A Distant Mirror_ The Calamitous 14th Century - Barbara W. Tuchman [122]
Meanwhile the prosperous bourgeois feared that if the Regent succeeded in taking the city by force instead of surrender, all citizens alike would be subjected to punishment and plunder. Unable to force Marcel to yield the city, they determined to dispose of him on the theory that “it was better to kill than be killed.” Amid cabals and enemies and inexplicable events, the citizens were easy prey to whispers of treachery on the part of the Provost.
On July 31 the end came when Marcel appeared at the Porte St. Denis and ordered the guards to deliver the keys of the gate to officers of the King of Navarre. The guards refused, shouting betrayal of the city. Weapons flashed, and a draper named Jean Maillart, evidently pre-equipped, unfurled the royal banner, mounted his horse, and raised the royal battle cry “Montjoie–St. Denis!” Crowds took up the cry, clashes and confused alarms erupted. Marcel next appeared across the city at the Porte St. Antoine, where he again demanded the keys and met the same response, which was led by a certain Pierre des Essars, a knighted bourgeois and cousin by marriage of both Maillart and Marcel. In a rush upon the Provost, the guards of St. Antoine struck him down, and when the bloodstained weapons had lifted and the melee had cleared, the body of Etienne Marcel lay trampled and dead in the street.
Two of his companions were also killed, and others of his party were stripped, beaten, and left naked under the walls. “Then the people rushed off to find others to treat the same way.” More of the Provost’s partisans were murdered and dumped naked in the streets. While Charles of Navarre escaped to St. Denis, the royalist faction took control and two days later, on August 2, 1358, opened the city to the Regent.
He at once proclaimed a pardon for the citizens of Paris except for close associates of Marcel and Navarre, who were executed or banished, and their confiscated property turned over to the Regent’s party. But the spirit of the blue-and-red hoods remained strong enough to cause angry demonstrations when more of Marcel’s adherents were arrested. The situation was sullen and dangerous. On August 10 the Regent issued a general amnesty and ordered nobles and peasantry to pardon each other so that the fields might be cultivated and the harvest brought in. The extermination of the Jacques was making itself felt.

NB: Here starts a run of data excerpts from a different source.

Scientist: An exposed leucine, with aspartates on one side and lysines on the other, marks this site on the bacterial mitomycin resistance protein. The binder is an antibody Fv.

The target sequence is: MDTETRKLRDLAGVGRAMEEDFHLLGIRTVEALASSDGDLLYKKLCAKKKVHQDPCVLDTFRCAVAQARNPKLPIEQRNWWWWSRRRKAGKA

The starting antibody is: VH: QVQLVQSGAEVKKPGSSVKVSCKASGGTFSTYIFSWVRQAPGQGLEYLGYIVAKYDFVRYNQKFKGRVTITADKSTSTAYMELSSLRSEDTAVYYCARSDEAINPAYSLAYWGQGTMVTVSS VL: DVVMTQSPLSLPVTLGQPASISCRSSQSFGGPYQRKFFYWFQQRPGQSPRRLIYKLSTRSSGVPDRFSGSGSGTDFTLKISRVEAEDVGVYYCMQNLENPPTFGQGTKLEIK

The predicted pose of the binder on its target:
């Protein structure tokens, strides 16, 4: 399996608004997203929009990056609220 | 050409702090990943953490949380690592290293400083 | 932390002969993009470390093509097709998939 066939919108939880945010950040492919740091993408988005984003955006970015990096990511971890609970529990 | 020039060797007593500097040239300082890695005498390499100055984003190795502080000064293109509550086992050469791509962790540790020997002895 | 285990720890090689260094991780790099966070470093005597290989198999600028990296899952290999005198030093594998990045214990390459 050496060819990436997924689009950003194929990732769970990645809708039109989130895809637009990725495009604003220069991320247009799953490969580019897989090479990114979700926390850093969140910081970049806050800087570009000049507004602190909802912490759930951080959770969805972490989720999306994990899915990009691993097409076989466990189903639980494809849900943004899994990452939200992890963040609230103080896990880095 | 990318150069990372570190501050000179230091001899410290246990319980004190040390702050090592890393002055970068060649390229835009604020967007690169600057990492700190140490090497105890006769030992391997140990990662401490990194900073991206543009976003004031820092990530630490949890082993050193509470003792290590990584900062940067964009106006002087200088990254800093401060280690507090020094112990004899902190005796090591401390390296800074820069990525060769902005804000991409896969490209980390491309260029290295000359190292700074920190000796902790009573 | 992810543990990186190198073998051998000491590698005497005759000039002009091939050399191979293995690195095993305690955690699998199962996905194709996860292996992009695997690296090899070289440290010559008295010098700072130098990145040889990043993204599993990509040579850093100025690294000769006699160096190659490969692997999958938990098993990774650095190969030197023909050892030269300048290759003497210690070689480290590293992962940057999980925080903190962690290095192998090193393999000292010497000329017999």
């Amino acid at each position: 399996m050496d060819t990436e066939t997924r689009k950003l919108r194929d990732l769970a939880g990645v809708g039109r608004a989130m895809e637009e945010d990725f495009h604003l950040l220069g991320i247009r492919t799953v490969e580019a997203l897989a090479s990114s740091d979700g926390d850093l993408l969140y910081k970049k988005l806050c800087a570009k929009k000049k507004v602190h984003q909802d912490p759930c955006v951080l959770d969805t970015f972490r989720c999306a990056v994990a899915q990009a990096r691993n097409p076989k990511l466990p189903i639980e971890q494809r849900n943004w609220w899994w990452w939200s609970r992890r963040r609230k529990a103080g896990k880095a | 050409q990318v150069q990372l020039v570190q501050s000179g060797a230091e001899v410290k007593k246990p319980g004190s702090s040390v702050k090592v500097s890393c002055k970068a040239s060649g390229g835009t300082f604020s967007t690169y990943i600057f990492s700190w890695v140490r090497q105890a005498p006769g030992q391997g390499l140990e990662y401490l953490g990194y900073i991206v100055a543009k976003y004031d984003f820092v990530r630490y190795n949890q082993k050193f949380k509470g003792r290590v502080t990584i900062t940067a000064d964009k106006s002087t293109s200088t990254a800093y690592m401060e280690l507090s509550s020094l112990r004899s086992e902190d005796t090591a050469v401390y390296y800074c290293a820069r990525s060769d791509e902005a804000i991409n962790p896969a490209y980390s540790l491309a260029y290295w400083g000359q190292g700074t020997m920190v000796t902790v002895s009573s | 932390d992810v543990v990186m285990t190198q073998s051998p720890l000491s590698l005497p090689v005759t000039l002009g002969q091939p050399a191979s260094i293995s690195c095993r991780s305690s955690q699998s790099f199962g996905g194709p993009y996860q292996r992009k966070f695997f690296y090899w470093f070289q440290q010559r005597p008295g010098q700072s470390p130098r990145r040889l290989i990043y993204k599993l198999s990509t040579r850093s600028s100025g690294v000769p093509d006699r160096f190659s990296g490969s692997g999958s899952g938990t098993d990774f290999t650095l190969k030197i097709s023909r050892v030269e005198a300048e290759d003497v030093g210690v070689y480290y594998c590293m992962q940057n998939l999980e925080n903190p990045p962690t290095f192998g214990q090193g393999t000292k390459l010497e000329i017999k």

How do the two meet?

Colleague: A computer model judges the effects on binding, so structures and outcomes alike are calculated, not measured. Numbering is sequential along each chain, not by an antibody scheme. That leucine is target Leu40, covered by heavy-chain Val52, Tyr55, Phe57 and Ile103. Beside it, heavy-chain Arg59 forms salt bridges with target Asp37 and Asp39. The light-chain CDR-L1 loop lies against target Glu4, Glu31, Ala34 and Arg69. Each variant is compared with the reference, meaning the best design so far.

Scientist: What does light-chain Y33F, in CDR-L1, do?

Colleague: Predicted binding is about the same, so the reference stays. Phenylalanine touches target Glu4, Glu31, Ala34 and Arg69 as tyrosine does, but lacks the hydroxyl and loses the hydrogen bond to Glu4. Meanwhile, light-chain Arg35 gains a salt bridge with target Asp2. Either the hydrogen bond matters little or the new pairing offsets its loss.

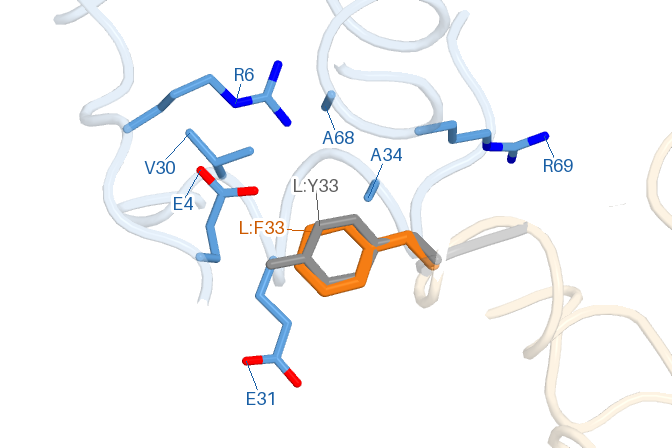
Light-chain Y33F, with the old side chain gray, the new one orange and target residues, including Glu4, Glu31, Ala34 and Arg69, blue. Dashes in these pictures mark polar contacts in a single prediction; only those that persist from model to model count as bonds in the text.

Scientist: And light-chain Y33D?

With Marcel’s death the reform movement was aborted; the glimpse of “Good Government” was to remain only a glimpse. After Artevelde and Rienzi, Marcel was the third leader of a bourgeois rising within a dozen years to be killed by his own followers. The people of France on the whole were not ready for an effort to limit the monarchy. They blamed all their troubles—heavy taxes, dishonest government, debased coinage, military defeats, banditry of the companies, the fallen condition of the realm—on the crown’s evil councillors and the caitiff nobles, not on the King, who had fought bravely at Poitiers, or even on the Dauphin. No political movement sprang from Marcel’s bones. The right of the Estates General to convene at will was lost, the provisions of the Grand Ordinance largely, though not entirely, discarded. The crown was left free for the period of royal absolutism that history held in waiting.